Il tente de s'en aller. Cependant, l'être qu'il méprise le plus débarque. Yoru s'étonne de le voir ainsi.
« C'est quoi déjà l'autre village où y a des problèmes ? demande-t-il, la voix emportée par la furie qui l'animait.
- Pourquoi veux-tu le savoir, mercenaire Calibak ?
- Je veux y aller !
- Pas la peine. J'y vais.
- Je suis au courant ! Je veux y aller ! S'il vous plaît maître-conseiller. »
Face à la volonté persistante de son soldat, Tencubo hésite.
« Tu vois ? Personne ne semble adhérer à ton idée. Maître-conseiller Tencubo, soyez intelligent et laissez-moi faire.
- Parce que tu me crois incapable de m'en charger ? Prétentieux !
- Non, réaliste.
- Allez-y à deux. déclare sobrement l'incarnation de la hiérarchie de Kigen, malgré l'épuisement que lui cause les chamailleries des deux affiliés à la foudre.
- Quoi ?! rétorquent simultanément les concernés.
- Bonne idée. soutient Yoru.
- Vous y allez à deux. C'est un ordre !
- Reçu. » répond à contre cœur Kenshiro.
Le maître-conseiller regarde avec intensité le Zigrik de foudre.
« D'a... D'accord. » concède Calibak, effrayé par le coup de pression qu'il vient de prendre.
Redressés, ils quittent la pièce.
« Ne crois pas que je vais te laisser faire tout le boulot. insiste le tireur à l'arbalète.
- Je ne te laisserai pas faire n'importe quoi.
- Nous aurions dû insister sur ce sujet lorsque nous t'avons accueilli, traître. »
En ce qui concerne les deux conseillers, ils semblent ravis de pouvoir gérer aussi bien des caractères aussi explosifs que ceux-là.
« Bien joué.

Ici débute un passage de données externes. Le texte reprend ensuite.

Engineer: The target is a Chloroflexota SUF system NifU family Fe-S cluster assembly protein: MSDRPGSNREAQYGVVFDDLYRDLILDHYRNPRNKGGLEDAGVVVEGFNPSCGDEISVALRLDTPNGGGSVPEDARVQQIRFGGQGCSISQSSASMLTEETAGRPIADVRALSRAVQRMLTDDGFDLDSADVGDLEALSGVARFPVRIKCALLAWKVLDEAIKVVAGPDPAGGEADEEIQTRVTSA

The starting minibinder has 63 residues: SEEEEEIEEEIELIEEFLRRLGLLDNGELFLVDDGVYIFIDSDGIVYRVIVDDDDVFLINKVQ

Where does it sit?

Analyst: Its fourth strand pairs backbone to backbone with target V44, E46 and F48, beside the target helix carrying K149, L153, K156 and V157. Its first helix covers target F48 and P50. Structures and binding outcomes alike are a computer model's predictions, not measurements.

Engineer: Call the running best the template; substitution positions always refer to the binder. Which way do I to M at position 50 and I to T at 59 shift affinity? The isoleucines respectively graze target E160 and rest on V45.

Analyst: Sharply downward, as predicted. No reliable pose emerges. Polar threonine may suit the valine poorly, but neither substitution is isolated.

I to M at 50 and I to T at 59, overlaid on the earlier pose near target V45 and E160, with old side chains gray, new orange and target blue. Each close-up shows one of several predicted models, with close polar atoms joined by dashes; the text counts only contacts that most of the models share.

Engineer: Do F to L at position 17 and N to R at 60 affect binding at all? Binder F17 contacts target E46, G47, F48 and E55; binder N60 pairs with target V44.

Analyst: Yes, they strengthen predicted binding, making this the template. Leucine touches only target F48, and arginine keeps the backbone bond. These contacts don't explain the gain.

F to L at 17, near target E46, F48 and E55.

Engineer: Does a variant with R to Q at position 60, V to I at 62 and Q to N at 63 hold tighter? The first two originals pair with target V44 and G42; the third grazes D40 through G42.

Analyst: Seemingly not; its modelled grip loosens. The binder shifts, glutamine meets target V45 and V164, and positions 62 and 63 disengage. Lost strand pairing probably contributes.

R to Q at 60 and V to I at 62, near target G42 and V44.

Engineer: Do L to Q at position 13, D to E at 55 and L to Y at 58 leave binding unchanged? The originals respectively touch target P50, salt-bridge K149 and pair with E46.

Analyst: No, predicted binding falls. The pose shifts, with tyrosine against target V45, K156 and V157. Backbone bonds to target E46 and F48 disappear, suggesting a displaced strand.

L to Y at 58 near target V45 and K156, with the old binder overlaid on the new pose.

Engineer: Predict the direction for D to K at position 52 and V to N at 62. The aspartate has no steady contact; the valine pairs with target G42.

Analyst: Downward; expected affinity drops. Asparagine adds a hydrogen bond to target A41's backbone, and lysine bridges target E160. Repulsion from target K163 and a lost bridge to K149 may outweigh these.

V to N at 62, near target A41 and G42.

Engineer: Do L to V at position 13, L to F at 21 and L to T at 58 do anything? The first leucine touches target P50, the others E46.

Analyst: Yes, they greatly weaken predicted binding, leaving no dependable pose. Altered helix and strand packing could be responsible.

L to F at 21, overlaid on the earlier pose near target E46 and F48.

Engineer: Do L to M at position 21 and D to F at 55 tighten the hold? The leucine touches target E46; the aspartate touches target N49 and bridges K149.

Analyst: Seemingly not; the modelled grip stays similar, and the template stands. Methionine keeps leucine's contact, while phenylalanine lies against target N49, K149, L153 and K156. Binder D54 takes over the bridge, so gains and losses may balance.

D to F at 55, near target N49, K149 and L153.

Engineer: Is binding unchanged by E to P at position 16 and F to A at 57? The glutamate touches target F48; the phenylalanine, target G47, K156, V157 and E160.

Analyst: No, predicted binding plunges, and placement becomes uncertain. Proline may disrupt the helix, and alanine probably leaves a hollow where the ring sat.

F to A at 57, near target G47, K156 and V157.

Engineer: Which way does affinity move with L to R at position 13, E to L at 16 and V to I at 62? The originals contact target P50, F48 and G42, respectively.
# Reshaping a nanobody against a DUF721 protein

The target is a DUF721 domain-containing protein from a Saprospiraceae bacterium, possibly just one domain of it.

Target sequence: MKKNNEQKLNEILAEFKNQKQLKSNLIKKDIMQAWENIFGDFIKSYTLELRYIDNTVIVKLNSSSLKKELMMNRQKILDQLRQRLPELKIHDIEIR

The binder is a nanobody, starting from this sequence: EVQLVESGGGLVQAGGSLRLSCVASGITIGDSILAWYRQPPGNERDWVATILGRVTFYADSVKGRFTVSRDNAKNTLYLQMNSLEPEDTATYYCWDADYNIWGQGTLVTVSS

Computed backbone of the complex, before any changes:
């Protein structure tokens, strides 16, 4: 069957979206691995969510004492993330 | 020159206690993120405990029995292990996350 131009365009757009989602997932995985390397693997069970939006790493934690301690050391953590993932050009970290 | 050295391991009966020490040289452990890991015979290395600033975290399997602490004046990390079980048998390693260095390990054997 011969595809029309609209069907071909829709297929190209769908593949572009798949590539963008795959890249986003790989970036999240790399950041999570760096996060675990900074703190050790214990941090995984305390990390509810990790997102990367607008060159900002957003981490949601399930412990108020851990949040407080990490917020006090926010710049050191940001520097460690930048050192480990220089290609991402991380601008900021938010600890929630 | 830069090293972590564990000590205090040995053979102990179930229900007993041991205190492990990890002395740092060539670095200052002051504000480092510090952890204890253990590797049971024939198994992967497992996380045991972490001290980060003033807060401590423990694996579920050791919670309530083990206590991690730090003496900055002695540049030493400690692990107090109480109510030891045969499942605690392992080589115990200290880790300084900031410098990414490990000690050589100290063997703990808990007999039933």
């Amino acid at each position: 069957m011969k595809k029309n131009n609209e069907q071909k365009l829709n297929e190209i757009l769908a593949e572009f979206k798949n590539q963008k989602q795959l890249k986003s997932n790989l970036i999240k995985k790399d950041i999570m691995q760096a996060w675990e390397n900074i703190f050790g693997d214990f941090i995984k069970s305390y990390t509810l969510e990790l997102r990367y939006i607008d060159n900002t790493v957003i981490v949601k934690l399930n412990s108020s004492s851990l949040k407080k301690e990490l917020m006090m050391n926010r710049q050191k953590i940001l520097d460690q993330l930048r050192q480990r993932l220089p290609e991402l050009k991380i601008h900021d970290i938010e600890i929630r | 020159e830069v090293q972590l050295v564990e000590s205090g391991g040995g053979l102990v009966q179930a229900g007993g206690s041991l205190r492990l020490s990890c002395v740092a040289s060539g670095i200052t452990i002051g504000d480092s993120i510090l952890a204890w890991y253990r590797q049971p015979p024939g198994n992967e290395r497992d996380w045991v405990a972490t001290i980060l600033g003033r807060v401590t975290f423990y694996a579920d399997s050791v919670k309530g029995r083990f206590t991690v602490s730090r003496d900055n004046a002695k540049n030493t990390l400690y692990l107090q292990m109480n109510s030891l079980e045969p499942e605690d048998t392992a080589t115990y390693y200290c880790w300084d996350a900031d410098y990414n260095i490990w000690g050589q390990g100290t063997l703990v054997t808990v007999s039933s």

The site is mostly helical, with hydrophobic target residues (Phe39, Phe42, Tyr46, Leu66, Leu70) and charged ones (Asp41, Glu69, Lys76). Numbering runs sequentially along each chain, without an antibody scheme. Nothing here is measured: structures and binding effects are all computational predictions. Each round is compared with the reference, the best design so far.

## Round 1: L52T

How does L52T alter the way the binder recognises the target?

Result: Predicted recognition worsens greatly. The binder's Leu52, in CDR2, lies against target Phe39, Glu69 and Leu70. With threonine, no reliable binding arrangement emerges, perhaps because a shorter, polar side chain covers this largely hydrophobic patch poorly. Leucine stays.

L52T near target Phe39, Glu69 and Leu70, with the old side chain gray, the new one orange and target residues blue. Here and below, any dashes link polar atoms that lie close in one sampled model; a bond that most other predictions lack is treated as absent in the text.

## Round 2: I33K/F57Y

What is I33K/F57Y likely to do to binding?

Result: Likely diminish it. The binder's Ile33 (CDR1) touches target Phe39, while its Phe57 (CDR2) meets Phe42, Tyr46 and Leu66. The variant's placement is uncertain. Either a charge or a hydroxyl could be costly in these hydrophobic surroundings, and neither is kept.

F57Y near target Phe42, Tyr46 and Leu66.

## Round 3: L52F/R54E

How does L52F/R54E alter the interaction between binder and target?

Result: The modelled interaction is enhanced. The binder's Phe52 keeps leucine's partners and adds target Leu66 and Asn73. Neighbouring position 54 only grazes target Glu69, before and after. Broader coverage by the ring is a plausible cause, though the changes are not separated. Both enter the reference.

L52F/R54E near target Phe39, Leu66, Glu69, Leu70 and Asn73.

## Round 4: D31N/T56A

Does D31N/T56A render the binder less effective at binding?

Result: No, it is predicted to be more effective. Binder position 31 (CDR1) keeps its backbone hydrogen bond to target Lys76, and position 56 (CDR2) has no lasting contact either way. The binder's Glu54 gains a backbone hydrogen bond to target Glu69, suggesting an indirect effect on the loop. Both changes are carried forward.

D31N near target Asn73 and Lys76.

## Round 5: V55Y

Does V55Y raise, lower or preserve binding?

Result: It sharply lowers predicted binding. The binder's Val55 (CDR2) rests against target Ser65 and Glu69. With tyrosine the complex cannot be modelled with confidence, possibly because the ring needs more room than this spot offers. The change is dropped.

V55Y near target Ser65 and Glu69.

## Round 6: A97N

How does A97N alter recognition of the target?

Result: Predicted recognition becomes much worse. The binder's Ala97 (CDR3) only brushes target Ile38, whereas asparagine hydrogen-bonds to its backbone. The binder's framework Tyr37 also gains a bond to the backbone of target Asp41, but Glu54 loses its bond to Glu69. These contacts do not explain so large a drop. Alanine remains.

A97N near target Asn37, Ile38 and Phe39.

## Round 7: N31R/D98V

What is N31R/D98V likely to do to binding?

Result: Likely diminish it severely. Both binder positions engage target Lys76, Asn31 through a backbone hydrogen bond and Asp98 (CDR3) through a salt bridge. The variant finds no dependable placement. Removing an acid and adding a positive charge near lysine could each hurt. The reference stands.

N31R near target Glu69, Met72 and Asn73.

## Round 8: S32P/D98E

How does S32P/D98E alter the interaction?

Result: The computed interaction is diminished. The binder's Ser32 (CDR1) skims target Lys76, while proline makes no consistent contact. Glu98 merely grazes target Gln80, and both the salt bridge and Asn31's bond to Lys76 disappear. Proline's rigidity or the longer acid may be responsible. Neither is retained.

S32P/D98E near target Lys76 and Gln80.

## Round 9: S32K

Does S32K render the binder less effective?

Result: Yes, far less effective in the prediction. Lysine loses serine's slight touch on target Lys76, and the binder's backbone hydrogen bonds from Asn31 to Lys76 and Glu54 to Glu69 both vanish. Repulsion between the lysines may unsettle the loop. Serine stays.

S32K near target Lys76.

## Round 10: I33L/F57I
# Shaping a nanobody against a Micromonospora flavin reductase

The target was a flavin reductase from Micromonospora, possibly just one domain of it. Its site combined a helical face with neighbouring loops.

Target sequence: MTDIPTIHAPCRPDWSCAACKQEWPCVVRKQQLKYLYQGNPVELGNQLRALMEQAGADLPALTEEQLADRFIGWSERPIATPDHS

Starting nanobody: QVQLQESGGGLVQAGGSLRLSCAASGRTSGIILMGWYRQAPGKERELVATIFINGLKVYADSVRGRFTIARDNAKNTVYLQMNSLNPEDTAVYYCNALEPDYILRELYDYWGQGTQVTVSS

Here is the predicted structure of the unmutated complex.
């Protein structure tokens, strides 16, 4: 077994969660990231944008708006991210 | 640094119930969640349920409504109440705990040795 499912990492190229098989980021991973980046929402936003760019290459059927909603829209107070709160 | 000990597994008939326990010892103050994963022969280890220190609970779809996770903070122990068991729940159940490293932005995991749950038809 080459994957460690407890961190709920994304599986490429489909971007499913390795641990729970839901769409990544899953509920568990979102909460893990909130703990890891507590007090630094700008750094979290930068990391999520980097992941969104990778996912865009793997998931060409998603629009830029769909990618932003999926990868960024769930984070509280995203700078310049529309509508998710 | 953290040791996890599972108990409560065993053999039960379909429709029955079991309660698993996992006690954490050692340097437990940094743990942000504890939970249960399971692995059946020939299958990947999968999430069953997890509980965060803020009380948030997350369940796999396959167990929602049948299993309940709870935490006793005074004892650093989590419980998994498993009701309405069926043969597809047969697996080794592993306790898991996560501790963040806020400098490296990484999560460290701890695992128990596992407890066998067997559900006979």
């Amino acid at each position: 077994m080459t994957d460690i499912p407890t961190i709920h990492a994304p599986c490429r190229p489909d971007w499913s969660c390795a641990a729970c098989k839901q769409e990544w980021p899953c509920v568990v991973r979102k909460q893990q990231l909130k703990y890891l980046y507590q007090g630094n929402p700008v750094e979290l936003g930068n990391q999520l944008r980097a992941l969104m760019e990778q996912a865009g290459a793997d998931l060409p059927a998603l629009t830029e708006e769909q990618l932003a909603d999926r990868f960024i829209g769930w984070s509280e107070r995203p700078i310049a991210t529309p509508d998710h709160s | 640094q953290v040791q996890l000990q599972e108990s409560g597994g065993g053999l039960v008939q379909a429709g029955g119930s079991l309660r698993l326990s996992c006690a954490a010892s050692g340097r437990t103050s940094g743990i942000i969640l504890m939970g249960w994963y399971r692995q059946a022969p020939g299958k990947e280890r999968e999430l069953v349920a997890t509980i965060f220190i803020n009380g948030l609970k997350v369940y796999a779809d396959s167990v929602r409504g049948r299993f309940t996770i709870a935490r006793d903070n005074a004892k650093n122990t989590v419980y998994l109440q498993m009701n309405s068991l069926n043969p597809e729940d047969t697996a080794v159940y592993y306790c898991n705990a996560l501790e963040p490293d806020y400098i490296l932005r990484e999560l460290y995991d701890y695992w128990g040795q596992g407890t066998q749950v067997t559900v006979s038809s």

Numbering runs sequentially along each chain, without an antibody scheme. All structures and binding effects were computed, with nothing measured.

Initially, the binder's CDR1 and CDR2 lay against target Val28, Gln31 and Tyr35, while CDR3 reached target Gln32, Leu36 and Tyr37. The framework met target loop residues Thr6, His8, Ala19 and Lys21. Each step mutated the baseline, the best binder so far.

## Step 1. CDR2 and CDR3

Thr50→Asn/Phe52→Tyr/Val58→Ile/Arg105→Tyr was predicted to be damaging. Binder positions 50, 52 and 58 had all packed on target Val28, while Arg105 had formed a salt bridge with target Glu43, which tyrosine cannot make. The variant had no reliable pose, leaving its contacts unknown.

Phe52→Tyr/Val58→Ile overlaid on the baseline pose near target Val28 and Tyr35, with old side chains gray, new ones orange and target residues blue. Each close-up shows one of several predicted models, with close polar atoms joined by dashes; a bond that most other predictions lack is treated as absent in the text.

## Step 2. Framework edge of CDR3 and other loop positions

Coller au duo celui qui les a battus, c'est une idée plus que sadique. avoue Yoru.
- J'accepte ton compliment. N'empêche, Rajik a bien raison. Tu es beaucoup trop froid !
- Et toi trop caniculaire ! Aucune flamme à Faironne ne me fera fondre. Toi compris. Espérons que ces deux-là ne se tireront pas dans les pattes.
- S'ils échouent, ça les calmera. Nous ne sommes pas en compétition. Nous travaillons ensemble. »
Soulagés, Tencubo s'affale sur son fauteuil. Yoru reprend sa lecture apparemment suffisamment passionnante pour qu'il y retourne. Entre le trio improbable qui comprend Rajik et la fratrie infernale et le duo détonnant de mercenaires, Taimudo et Chiyumi ne sont pas prêts de recevoir de tels adversaires. Est-ce que les villages de Bral et Izna verront leurs nouveaux chefs êtres destitués ? Ou, au contraire, vont-ils marquer de nouvelles victoires significatives ? Rien n'est moins sur à présent.